The 1960s saw the Carbon Canal Company in the throes of a series of lawsuits over individual water rights, company water rights, and water rights priorities with a number of different parties. Much of the litigation centered around the proposed Gooseberry Project and the potential diversion of water from the Price River drainage to Sanpete County. Lawsuits over the proposed Gooseberry Project began almost as soon as the project was proposed by the Bureau of Reclamation in the 1930s. Over the ensuing decades, various water users, including the Carbon Canal Company, had filed suits over the distribution and priority of water rights in the Price River. The lawsuits filed by the canal company appear, at least in part from available documents, to have focused on procedural failings in the granting of water rights to users in Sanpete County, particularly the Sanpete Water Users Association (SPWUA). In 1960, the Utah Supreme Court upheld an earlier district court decision, which had been challenged by the Carbon Canal Company, allowing additional time for potential Sanpete County water users of the proposed Gooseberry Project to develop plans for storage facilities and water tunnels to carry irrigation water from the Price River drainage into the Sanpitch River drainage. A few years later, in 1965, the Carbon Canal Company filed a lawsuit against the Cottonwood–Gooseberry Irrigation Company and others over water rights to the Price River drainage. This case, as with the 1960 court decision, did not turn out in favor of the canal company. In a 1967 Utah Supreme Court decision on cases of the Carbon Canal Company and the Price River Water Improvement District (PRWID) against the SPWUA, the court found in favor of the canal company that their water right claim of 1937 had priority over a 1924 claim by the SPWUA because the SPWUA had missed deadlines for filing their claim and making subsequent filings. Unfortunately for the Carbon Canal Company, the litigation over the Gooseberry Project continued well into the modern era.

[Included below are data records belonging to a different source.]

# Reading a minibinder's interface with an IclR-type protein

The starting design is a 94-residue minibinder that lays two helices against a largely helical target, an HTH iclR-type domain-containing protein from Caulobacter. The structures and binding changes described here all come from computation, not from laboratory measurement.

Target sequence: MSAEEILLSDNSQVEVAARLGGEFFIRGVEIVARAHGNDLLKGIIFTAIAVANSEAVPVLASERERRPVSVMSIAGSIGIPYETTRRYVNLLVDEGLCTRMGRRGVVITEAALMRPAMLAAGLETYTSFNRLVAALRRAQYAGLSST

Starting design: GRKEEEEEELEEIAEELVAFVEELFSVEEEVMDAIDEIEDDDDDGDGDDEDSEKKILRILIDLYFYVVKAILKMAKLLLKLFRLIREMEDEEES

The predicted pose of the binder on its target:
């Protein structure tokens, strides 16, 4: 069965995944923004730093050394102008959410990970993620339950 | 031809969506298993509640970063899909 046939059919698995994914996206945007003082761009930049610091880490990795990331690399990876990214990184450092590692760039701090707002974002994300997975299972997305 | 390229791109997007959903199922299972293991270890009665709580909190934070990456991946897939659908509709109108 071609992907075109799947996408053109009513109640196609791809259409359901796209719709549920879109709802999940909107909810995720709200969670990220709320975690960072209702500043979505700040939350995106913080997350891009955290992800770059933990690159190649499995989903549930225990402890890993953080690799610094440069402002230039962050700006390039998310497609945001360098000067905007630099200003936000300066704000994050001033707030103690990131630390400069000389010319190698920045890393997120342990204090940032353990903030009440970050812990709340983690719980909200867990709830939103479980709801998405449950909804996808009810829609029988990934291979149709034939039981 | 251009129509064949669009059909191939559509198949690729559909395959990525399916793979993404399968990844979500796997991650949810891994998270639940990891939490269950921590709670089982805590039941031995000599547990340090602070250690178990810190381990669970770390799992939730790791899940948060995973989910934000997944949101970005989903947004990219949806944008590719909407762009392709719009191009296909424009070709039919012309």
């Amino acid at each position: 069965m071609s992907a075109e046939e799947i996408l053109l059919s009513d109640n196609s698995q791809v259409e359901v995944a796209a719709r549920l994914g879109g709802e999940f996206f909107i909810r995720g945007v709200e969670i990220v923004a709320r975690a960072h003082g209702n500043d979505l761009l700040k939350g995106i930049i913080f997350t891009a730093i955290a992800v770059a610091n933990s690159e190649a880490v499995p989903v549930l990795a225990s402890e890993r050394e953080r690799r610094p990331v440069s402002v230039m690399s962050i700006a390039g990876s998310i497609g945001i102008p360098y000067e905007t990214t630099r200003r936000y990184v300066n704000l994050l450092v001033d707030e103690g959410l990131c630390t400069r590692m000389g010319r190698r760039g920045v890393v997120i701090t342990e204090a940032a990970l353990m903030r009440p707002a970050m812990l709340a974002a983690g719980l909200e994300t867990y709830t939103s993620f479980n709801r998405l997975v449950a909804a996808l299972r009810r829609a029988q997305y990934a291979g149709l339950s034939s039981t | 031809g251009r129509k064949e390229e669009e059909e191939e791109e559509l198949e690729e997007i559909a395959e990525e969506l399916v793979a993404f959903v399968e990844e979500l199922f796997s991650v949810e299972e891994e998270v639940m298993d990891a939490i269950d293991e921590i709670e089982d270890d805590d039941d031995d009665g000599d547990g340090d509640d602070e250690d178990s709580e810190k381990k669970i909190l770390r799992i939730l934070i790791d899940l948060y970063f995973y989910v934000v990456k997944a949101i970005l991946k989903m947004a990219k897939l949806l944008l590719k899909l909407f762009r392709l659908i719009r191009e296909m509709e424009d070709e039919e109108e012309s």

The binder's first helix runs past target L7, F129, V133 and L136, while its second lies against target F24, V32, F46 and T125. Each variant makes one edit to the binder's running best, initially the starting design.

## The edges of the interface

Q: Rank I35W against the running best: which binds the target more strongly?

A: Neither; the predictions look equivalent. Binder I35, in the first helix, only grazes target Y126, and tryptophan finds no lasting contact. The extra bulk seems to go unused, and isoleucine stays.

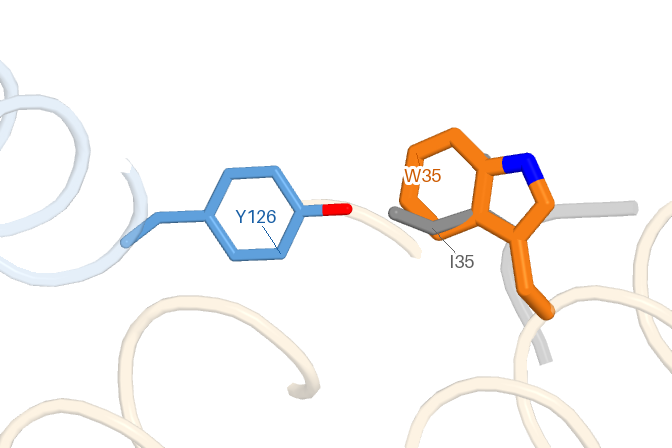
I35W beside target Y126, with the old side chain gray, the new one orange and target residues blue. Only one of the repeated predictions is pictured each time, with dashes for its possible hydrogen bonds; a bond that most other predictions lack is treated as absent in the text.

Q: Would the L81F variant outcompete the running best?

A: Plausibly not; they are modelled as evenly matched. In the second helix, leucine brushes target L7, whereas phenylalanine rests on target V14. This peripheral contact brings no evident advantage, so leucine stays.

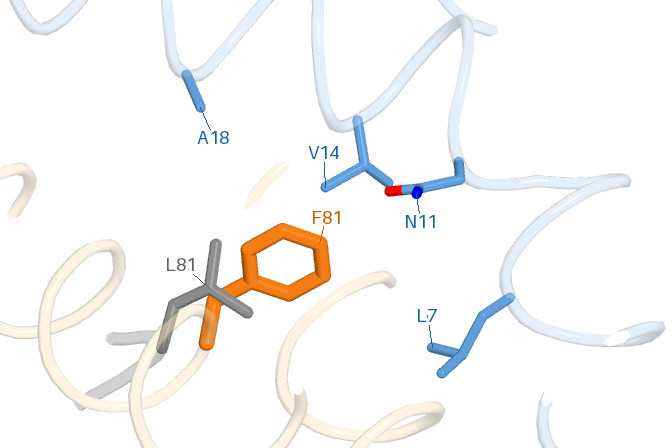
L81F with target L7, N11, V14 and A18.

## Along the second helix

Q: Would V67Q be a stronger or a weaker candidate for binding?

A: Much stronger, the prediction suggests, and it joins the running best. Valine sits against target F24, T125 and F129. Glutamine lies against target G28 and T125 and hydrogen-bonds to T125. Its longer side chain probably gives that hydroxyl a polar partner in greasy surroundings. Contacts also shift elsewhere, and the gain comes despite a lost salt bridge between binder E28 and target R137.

Throughout its history, the Carbon Canal has been a vital component of rural agricultural life in Carbon County. To some, the canal is nothing more than a simple ditch in the ground. But to many, its trenches and dugways, its flumes and diversions, are a constant reminder of tremendous effort of the settlers of the early 1900s to bring water to the dry lands of the area and sustain an agricultural way of life for generations to come. The canal remains in use today, continuing its more than 100-year-old job of delivering water to a parched land.

=== Modern era ===
Over its long history, the Carbon Canal has quietly and consistently done its job with the help of Carbon Canal Company, which maintains and repairs the aging infrastructure. Periodic flood events, particularly flash floods, have taken their toll on the canal and often overwhelm the diversion structure on the Price River. To address this issue, the canal company, in cooperation with the Natural Resources Conservation Service, is embarking upon an effort to repair and replace the diversion dam and intake structure at the headwaters of the Carbon Canal. This effort, which should be completed in 2018, will leave portions of the original dam in place. These remains will stand as a reminder to future generations of the efforts of early pioneers to harness the water of the Price River and create an agricultural industry in their Carbon County settlements.